Driven by memories of his own experience, Sushavan Nandy’s project shows the disruptive effects of climate change and flooding on individual lives
Sushavan Nandy experienced the devastating effects of flooding first hand, as a child living in Jalpaiguri in North Bengal, India. Due to repeated floods in the 1990s, he and his family were forced to leave what remained of their home and relocate to Kolkata in 1996. “It not only affected the landscape and our property, it affected our human lives and relationships,” says Nandy, who was reminded of these struggles during an assignment in the Sundarbans, a cluster of low-lying islands in the Bay of Bengal, spread across India and Bangladesh.
There, rising waters caused by climate change is slowly drowning its coastal communities, and recognising the same disruption that Nandy experienced as a child, the photographer decided to begin a long-term personal project.
Ebbing Away of Identity with the Tides is shot over the course of three years, during repeated visits to the Mousuni, Ghoramara and Sagar islands. Nandy, who works as a freelance news photographer covering climate change, felt it was important to connect with the locals before shooting, and used their personal stories to guide his image-making process.

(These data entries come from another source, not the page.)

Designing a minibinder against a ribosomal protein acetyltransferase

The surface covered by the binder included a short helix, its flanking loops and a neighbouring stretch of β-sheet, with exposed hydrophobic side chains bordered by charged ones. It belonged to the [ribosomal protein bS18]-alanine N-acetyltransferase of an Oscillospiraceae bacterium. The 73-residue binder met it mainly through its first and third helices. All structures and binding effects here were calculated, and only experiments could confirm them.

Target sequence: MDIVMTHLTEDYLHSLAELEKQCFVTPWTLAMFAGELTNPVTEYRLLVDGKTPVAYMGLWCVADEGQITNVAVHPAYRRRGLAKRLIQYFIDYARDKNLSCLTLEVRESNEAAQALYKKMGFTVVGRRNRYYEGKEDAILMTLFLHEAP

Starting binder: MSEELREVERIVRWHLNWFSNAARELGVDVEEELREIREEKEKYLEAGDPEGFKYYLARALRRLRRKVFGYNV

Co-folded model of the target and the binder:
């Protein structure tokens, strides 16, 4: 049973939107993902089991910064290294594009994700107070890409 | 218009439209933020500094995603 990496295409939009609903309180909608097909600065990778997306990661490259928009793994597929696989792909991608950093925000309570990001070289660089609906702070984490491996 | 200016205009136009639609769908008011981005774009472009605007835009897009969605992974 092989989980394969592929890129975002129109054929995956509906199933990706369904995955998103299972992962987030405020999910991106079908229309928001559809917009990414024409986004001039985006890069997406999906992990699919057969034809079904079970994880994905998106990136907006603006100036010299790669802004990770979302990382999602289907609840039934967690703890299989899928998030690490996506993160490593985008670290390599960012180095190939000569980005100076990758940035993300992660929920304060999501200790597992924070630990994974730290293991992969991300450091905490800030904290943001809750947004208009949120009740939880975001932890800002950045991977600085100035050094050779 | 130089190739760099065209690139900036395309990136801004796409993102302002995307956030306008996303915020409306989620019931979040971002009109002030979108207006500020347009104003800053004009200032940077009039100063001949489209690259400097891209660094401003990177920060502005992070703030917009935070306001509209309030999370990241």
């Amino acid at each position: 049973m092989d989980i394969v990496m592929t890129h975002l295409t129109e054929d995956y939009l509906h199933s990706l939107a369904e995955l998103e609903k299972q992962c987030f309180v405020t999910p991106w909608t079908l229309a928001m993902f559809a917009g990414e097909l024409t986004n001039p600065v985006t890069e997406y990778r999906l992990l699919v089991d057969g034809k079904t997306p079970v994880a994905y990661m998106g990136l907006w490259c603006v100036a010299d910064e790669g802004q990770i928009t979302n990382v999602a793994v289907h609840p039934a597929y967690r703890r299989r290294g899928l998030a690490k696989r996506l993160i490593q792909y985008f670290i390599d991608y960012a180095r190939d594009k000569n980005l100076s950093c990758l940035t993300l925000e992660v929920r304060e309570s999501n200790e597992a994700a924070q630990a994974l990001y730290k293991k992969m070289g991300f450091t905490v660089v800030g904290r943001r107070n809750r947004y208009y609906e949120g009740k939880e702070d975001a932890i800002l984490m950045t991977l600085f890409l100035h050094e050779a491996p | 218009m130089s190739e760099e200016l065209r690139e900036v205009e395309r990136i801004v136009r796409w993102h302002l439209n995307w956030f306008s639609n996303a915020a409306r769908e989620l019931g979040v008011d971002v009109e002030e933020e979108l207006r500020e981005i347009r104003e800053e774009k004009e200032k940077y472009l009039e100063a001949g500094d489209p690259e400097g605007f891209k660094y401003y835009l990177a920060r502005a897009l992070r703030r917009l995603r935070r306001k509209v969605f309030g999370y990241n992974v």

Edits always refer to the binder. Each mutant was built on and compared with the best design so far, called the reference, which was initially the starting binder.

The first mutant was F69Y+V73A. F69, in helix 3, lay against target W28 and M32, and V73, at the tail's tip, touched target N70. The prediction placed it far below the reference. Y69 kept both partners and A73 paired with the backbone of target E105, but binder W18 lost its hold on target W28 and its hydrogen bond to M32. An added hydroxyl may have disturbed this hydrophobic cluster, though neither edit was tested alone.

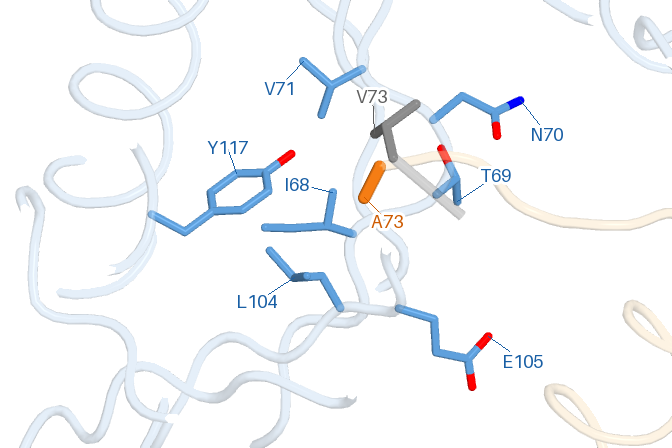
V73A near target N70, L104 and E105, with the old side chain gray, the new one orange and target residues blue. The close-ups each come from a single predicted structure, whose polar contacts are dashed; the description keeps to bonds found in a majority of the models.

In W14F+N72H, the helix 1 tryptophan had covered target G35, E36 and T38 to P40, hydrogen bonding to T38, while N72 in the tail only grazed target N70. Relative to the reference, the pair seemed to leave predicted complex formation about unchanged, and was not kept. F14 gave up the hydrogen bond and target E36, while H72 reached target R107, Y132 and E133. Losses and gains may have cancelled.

Although the work is rooted in documentary traditions of chronicling events and everyday life, the images themselves are left open to interpretation. The landscapes are melancholic, the portraits feel disconnected, and the lack of captions are intended to draw the viewer’s attention towards the emotion that these images and their context evoke. “They’re not a direct way of showing climate change in pictures,” says Nandy, “but they show how it is destroying lives, childhoods, and homes”.